En réaction et en dialogue avec ces outils numériques exceptionnels, mon travail artistique s’attache à mettre en jeu le temps, le déplacement physique et le hasard. Dans une époque envahie par la simultanéité, la vitesse et une ubiquité illusoire, je m’attache à produire des œuvres selon des processus classiques de création longs et complexes. Chaque série d’images relève d’un protocole précis qui engage la durée.
Pour le projet « la France » le territoire est quadrillé selon une matrice orthogonale de 100 km d’unité. A chaque intersection de la matrice, toujours une photographie avec un objectif 100 mm qui pointe vers le nord au niveau de l’horizon. « Reconnaître le studium, c’est fatalement rencontrer les intentions du photographe » disait Roland Barthes (1). Ici le cadrage n’est pas choisi mais contraint parle point GPS, l’orientation cardinale et la focale utilisée : mon intention est-elle lisible intrinsèquement à chaque image ? Tandis que « le punctum d’une photo, c’est ce hasard qui, en elle, me point » (2) ; le téléobjectif tente de saisir un détail (punctum).
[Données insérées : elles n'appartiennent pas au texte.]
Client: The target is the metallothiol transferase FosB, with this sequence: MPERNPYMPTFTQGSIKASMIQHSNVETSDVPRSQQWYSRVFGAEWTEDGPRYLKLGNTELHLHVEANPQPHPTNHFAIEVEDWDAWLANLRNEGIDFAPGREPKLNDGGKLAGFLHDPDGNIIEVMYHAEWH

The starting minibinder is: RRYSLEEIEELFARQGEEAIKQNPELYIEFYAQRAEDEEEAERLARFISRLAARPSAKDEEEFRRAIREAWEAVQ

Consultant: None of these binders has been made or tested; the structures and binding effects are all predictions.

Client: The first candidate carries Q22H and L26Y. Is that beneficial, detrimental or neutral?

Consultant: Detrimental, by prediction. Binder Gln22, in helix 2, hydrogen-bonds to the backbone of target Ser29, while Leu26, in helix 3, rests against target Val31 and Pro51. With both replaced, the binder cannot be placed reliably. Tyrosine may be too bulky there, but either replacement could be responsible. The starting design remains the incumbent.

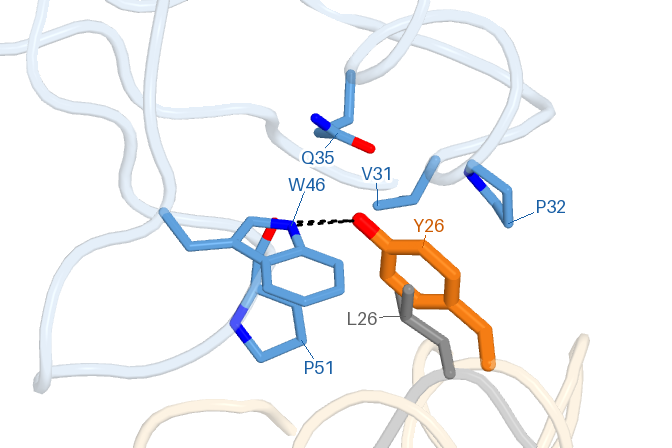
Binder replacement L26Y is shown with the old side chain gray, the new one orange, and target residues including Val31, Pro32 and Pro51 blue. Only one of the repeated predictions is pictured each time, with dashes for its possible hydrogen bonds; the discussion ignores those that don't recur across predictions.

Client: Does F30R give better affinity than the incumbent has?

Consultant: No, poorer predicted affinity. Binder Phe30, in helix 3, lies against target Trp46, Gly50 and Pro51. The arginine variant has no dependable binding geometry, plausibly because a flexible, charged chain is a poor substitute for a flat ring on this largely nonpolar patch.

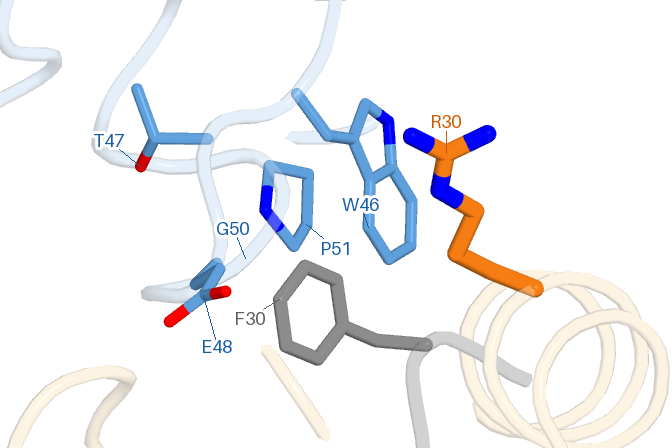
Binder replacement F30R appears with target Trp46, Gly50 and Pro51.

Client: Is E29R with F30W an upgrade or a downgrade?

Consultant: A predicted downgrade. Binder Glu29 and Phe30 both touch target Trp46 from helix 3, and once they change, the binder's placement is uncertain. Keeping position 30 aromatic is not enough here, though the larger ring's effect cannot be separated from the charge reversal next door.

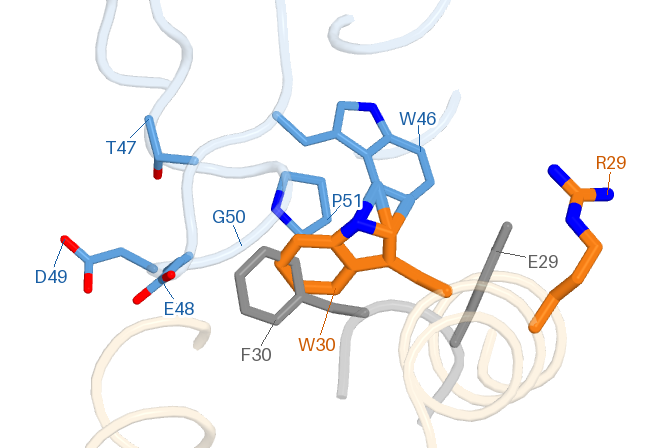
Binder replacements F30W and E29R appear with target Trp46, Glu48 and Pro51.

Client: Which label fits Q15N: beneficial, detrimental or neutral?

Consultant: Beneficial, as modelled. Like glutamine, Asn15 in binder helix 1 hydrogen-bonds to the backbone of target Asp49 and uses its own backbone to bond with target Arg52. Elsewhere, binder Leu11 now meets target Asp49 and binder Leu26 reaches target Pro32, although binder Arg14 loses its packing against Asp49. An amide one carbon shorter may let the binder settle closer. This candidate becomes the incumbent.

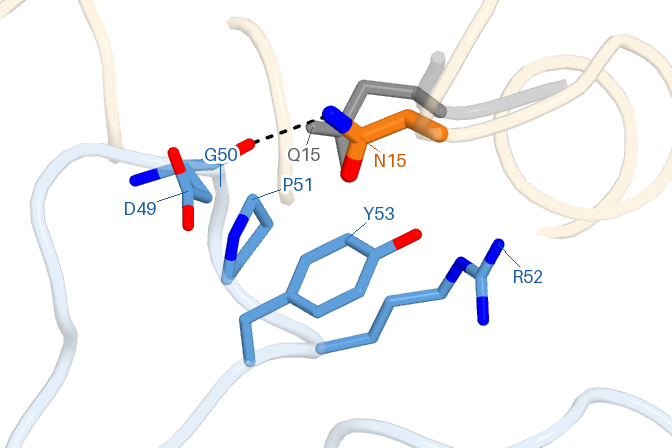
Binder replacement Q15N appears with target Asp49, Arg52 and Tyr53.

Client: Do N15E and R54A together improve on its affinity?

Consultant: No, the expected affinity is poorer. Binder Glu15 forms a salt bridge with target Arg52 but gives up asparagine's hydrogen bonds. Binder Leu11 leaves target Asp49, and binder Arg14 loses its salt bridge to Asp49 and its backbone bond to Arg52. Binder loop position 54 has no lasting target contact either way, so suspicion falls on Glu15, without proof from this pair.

Ce projet allie donc contraintes fortes et hasard, corps et temporalité : quel que soit l’accessibilité du lieu, son environnement, son cadre, je me donne rendez-vous là et nulle part ailleurs …
L’ensemble des 52 images ainsi obtenues nous révèle un paysage enfoui, une œuvre arpentée proposant une radiographie non continue de la France, avec une objectivité construite.
Le résultat tient son originalité non pas tant dans le résultat visuel mais dans les sujets statistiquement très rarement photographiés. Peut-être jamais photographiés. Ce projet pose la question de la photographie : ces images accèdent-elles moins au statut de Photographie que celles qui seraient réalisées par l’œil aiguisé d’un photographe de paysage en quête du meilleur point de vue ? Pour cette raison, et parce que les lieux sont généralement difficiles d’accès, les photographies sont sous-exposées. Difficile à voir pour le spectateur. L’œil devra faire un effort d’adaptation.
Cet ensemble propose ainsi une grande fresque de la France au travers d’une vision nouvelle, loin des routes, sortie de clichés habituels des belles images mais porteur d’une certaine vérité.